[Stored items from a collection]
--

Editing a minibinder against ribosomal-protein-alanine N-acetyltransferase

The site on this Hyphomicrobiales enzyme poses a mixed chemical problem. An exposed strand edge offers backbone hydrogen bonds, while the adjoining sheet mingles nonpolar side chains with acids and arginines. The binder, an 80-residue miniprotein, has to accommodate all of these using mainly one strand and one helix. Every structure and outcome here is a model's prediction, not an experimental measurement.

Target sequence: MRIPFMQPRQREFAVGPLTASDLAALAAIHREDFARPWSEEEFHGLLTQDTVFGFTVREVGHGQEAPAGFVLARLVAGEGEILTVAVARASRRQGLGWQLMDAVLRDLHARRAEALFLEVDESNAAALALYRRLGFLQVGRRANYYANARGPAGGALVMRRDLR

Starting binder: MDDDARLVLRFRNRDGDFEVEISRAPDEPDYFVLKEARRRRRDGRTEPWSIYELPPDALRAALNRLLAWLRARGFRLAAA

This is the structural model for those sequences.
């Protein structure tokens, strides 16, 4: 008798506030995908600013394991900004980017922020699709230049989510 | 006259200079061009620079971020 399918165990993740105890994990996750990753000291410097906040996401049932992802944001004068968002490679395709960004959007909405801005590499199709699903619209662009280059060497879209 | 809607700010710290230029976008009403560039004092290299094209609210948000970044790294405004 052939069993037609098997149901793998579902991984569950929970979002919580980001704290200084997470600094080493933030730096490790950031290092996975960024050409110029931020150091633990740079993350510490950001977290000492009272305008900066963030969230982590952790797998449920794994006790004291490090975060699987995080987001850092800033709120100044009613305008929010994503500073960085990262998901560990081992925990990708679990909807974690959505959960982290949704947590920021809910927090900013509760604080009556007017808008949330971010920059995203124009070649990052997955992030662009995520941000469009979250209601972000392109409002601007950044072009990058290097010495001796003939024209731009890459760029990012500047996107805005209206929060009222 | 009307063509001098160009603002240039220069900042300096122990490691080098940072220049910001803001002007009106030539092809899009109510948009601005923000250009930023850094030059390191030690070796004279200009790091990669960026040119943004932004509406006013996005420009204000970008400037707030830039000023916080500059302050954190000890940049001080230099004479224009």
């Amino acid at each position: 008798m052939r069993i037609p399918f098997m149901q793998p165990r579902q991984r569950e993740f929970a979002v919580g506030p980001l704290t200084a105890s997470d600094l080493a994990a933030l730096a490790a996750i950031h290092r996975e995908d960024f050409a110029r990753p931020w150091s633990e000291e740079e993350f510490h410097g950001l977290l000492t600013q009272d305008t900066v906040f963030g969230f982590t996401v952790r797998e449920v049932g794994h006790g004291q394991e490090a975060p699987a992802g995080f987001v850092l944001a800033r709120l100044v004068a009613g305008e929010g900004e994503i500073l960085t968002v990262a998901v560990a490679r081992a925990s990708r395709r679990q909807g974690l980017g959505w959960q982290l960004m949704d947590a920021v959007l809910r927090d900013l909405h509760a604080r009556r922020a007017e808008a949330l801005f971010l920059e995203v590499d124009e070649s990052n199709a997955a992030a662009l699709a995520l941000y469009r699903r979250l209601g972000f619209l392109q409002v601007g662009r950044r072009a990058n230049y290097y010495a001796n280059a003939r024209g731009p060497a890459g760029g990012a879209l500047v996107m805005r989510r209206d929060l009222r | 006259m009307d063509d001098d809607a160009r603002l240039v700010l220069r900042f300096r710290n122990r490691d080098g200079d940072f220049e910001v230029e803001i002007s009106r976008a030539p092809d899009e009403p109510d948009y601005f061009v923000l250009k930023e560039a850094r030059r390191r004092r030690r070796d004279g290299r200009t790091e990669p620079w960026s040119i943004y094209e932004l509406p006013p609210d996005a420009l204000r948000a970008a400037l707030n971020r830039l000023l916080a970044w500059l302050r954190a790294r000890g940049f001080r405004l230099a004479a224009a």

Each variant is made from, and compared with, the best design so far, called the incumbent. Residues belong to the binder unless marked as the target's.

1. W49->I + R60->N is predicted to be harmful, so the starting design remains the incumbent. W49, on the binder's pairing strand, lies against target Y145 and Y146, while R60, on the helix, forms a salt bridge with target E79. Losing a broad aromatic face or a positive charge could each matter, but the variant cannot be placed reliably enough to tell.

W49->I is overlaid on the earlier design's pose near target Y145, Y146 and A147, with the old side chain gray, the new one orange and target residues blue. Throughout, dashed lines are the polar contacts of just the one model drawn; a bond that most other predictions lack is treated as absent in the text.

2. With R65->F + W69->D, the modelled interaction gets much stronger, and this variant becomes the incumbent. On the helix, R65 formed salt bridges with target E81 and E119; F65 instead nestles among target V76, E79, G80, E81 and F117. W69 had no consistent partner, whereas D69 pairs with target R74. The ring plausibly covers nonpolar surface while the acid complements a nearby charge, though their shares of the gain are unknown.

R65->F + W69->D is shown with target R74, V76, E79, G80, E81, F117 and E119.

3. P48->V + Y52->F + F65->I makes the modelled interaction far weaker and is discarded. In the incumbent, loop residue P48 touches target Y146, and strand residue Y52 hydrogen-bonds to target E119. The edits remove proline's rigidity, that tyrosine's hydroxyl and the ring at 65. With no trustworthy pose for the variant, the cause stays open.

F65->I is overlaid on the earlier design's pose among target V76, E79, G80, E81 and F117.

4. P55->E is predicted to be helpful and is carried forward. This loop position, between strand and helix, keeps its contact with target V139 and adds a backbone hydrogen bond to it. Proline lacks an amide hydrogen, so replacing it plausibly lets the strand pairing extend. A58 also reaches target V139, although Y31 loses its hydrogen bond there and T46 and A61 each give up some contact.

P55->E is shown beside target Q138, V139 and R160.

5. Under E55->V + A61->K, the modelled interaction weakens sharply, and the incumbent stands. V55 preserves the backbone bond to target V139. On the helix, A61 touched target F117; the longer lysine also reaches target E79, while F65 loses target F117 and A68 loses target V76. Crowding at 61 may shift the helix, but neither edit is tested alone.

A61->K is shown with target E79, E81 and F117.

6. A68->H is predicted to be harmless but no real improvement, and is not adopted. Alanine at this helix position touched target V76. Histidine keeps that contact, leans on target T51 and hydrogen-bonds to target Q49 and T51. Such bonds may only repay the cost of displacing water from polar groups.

--

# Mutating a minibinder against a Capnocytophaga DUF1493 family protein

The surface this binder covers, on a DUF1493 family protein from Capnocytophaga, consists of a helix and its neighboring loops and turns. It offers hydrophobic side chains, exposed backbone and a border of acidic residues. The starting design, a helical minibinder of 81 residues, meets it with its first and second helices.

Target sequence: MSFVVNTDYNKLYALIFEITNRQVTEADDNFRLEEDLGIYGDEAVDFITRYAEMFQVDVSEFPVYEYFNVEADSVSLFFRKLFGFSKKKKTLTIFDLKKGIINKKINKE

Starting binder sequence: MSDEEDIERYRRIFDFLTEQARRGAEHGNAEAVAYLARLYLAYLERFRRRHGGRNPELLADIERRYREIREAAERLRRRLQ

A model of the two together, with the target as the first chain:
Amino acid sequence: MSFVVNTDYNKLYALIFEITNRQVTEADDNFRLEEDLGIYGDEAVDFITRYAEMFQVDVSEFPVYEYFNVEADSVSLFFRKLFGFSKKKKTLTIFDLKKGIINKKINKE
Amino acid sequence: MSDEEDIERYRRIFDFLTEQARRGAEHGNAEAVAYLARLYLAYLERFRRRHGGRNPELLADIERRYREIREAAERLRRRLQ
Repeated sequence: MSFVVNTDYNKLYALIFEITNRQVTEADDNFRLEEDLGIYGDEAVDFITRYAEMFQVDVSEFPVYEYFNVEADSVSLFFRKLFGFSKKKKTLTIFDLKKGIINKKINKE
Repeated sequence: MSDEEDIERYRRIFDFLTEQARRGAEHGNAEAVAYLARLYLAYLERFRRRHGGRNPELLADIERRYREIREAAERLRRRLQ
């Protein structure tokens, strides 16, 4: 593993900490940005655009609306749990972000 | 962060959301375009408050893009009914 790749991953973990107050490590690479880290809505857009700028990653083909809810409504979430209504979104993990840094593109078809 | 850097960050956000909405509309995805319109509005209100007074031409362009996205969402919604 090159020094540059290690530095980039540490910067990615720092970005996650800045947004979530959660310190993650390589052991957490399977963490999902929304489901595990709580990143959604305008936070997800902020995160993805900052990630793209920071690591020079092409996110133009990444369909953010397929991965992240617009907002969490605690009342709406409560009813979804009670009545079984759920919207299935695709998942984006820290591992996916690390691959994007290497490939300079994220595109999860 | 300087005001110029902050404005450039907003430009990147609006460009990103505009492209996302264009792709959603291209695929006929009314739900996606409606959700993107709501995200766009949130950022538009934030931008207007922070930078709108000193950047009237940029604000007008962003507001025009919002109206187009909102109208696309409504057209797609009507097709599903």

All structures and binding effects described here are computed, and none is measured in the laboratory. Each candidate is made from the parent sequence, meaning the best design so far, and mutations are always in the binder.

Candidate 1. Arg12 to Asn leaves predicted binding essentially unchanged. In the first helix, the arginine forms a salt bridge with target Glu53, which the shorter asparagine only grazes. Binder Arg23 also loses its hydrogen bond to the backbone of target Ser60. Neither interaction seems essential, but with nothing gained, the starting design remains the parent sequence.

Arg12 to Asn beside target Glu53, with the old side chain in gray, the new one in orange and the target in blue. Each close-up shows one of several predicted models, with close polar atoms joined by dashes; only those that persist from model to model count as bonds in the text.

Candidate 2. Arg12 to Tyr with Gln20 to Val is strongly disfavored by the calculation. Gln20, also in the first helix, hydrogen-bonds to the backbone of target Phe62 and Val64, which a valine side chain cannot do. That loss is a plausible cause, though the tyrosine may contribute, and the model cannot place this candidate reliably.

--

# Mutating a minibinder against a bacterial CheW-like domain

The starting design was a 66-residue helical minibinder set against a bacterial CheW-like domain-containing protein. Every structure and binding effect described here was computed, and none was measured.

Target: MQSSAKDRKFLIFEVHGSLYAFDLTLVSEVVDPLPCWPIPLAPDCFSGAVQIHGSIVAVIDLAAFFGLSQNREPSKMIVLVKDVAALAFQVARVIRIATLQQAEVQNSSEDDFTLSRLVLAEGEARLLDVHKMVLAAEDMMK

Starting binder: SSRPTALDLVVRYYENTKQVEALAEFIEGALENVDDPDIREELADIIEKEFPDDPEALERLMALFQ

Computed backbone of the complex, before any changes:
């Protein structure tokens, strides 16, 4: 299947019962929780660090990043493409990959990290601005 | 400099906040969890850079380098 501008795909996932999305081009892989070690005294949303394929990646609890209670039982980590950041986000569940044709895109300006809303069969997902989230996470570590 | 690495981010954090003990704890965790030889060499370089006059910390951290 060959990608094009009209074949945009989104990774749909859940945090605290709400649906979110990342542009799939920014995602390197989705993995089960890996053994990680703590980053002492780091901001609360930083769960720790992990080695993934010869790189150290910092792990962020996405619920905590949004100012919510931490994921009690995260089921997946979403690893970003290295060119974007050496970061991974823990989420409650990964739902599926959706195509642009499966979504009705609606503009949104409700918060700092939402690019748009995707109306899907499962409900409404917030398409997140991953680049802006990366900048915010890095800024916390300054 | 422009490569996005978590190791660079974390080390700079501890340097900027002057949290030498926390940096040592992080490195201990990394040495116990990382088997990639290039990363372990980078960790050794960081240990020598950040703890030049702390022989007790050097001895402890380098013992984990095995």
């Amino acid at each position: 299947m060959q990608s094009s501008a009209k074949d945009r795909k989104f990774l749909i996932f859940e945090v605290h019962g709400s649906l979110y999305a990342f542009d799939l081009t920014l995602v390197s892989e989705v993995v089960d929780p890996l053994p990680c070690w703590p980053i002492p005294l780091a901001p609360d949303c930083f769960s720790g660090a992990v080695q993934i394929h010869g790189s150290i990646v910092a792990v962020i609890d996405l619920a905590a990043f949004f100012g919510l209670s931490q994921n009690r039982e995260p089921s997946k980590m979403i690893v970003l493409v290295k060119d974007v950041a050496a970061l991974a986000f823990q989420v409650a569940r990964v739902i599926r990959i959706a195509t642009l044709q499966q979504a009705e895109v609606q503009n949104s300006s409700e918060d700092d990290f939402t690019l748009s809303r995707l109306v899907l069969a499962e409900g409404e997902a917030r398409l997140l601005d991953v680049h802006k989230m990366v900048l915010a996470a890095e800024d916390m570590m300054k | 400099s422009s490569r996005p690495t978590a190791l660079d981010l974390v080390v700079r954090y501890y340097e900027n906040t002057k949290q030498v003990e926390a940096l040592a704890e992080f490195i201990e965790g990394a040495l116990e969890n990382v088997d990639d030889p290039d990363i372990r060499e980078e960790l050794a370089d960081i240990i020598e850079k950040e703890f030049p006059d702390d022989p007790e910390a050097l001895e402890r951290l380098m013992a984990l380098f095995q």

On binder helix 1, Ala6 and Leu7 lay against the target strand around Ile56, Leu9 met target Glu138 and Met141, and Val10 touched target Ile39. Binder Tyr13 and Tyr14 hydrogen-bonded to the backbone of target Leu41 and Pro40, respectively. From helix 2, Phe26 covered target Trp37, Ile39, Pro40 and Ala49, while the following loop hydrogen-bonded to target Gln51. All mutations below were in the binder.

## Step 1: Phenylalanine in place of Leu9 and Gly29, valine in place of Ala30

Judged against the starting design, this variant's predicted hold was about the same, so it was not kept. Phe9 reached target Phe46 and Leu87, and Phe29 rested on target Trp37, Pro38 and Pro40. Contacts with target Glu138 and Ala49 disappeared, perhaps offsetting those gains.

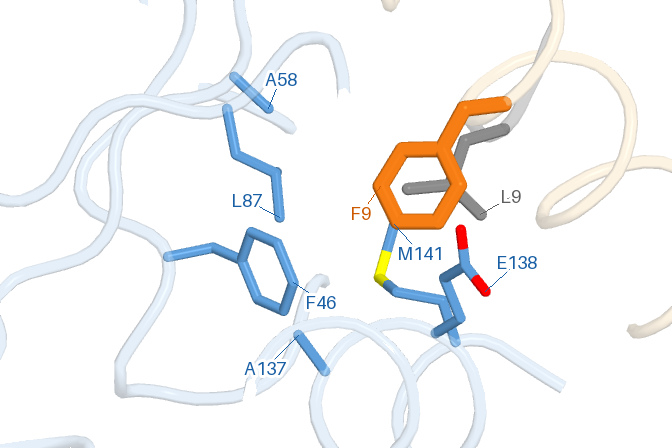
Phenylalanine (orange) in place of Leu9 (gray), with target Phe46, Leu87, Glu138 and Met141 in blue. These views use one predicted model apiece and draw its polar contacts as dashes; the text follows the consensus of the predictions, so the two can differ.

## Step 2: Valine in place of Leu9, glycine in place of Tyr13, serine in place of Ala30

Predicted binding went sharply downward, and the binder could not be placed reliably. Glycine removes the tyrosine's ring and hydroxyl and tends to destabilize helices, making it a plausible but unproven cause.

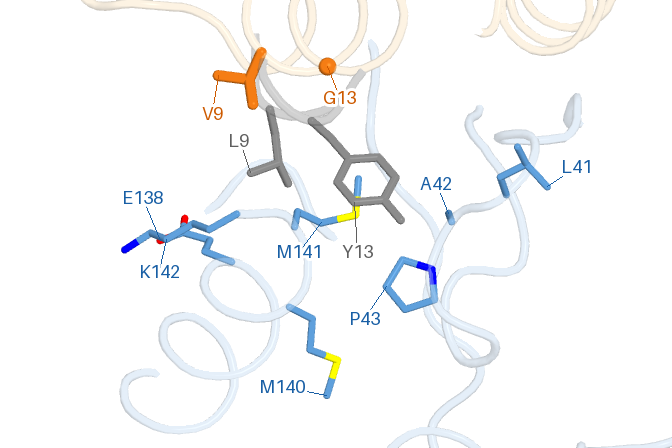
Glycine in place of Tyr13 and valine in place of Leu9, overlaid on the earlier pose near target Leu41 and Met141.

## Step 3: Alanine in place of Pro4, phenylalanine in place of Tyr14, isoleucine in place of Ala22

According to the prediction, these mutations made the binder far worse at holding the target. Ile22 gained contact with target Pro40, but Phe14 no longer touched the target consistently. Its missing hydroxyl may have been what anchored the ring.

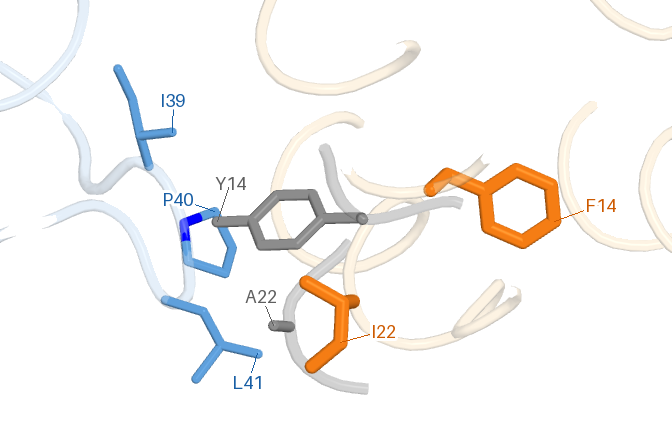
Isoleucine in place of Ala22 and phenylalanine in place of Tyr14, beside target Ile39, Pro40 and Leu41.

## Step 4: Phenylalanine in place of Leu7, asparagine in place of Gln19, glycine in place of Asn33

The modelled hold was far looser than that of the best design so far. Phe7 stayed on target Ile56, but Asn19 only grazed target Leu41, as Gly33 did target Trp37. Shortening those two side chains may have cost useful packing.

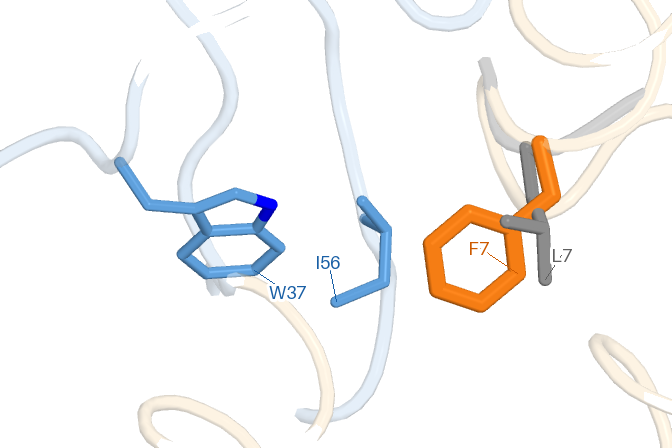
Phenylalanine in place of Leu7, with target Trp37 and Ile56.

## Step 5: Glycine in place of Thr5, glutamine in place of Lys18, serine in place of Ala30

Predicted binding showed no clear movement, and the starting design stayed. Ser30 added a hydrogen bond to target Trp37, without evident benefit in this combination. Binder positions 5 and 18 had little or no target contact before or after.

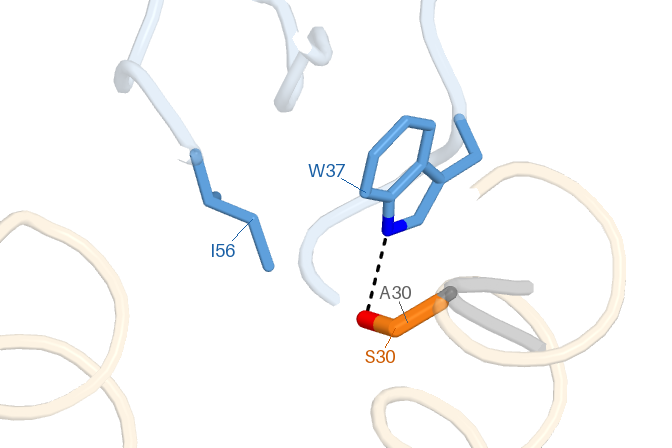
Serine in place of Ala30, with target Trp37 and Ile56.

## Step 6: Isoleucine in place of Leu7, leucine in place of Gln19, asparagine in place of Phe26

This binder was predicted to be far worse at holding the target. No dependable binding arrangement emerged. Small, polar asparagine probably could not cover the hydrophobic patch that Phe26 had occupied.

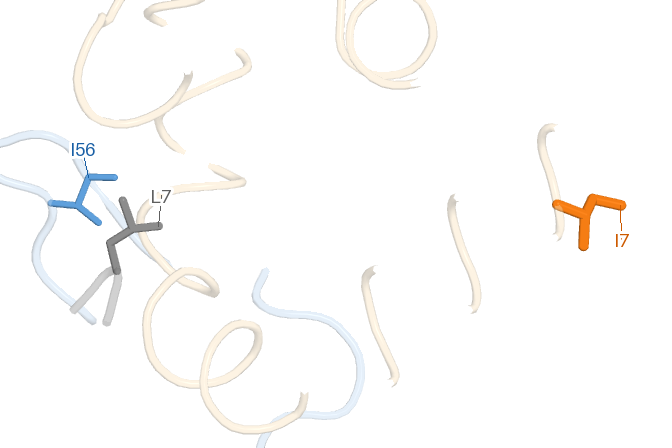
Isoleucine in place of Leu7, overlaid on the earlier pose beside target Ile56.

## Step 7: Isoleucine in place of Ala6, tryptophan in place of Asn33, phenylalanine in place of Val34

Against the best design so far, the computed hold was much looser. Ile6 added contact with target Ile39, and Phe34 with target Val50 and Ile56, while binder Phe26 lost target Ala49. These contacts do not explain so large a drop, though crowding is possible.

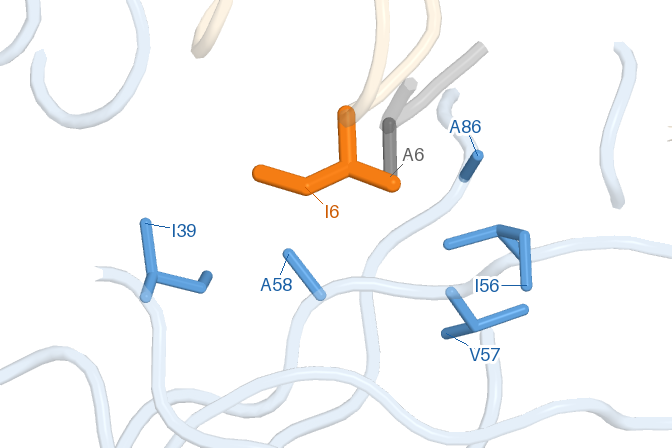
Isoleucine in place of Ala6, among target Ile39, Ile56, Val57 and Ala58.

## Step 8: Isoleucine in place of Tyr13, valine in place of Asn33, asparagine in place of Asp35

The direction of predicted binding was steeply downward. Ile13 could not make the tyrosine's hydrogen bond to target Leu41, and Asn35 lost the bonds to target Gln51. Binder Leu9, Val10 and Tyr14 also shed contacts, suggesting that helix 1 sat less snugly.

--

#### Action item
Every line above with the word "holding" belongs in the answer, copied as written.

#### Response to the exercise
According to the prediction, these mutations made the binder far worse at holding the target. Ile22 gained contact with target Pro40, but Phe14 no longer touched the target consistently. Its missing hydroxyl may have been what anchored the ring.
This binder was predicted to be far worse at holding the target. No dependable binding arrangement emerged. Small, polar asparagine probably could not cover the hydrophobic patch that Phe26 had occupied.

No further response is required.